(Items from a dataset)
● ● ● ● ● ● ●

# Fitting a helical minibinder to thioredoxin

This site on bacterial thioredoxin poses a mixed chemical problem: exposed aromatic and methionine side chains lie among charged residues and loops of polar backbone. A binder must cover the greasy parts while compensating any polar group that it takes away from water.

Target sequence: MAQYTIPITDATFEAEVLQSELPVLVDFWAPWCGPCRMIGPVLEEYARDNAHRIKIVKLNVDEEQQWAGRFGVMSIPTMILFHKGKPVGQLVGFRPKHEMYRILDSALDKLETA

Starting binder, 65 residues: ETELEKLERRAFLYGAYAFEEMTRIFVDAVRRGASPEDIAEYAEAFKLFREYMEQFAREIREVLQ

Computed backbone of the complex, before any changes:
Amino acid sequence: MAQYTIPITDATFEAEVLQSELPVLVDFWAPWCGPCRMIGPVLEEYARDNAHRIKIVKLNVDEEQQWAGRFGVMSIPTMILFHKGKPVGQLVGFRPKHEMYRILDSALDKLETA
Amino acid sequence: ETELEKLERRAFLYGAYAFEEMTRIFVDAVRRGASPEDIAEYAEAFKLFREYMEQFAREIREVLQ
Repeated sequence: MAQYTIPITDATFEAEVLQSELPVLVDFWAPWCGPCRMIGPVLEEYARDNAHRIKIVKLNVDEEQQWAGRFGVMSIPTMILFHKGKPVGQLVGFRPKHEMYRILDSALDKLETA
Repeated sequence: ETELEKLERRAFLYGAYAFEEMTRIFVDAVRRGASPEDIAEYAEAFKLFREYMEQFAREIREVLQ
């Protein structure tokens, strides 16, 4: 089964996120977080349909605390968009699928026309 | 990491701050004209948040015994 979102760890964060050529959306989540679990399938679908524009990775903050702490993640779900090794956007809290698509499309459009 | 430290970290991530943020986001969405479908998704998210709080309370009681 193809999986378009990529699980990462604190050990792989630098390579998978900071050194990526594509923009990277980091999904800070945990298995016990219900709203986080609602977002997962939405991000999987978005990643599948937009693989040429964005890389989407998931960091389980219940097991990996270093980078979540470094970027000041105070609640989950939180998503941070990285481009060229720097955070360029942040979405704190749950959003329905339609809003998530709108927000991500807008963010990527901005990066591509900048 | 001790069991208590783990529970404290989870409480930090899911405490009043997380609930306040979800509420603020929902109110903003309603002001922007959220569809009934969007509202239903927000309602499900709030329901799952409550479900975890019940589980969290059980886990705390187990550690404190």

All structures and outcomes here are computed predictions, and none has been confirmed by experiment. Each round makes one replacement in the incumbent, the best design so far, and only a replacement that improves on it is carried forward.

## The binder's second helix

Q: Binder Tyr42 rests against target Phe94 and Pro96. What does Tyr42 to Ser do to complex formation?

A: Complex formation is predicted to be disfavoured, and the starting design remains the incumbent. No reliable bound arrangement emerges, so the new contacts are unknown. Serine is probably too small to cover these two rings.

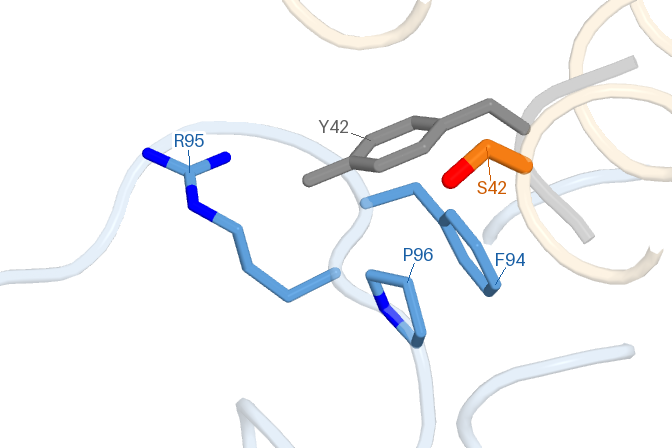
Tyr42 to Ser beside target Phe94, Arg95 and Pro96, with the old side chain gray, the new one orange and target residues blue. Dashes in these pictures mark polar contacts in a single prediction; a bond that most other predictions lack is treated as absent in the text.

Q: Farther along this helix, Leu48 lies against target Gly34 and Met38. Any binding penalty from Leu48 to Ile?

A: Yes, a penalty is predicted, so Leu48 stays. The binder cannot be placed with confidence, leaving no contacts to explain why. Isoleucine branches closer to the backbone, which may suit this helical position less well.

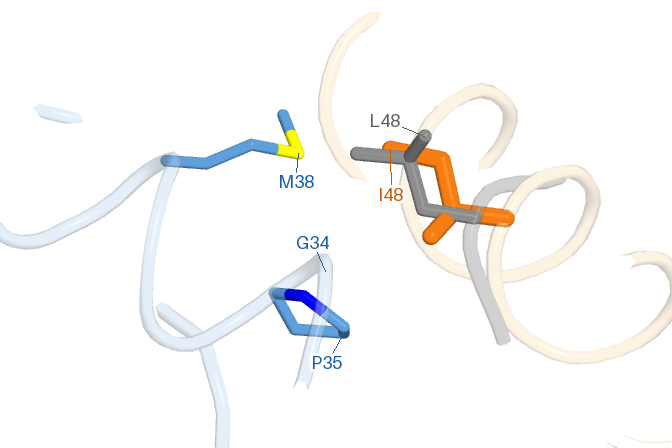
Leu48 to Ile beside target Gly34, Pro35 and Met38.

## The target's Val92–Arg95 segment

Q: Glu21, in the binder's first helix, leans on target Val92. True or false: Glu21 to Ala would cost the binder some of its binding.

● ● ● ● ● ● ●

WHAT THE TASK ASKS: Transcribe, word for word, the data above from its first line through the line with "Computed backbone of", and include nothing else.

TASK RESULT:
# Fitting a helical minibinder to thioredoxin

This site on bacterial thioredoxin poses a mixed chemical problem: exposed aromatic and methionine side chains lie among charged residues and loops of polar backbone. A binder must cover the greasy parts while compensating any polar group that it takes away from water.

Target sequence: MAQYTIPITDATFEAEVLQSELPVLVDFWAPWCGPCRMIGPVLEEYARDNAHRIKIVKLNVDEEQQWAGRFGVMSIPTMILFHKGKPVGQLVGFRPKHEMYRILDSALDKLETA

Starting binder, 65 residues: ETELEKLERRAFLYGAYAFEEMTRIFVDAVRRGASPEDIAEYAEAFKLFREYMEQFAREIREVLQ

Computed backbone of the complex, before any changes:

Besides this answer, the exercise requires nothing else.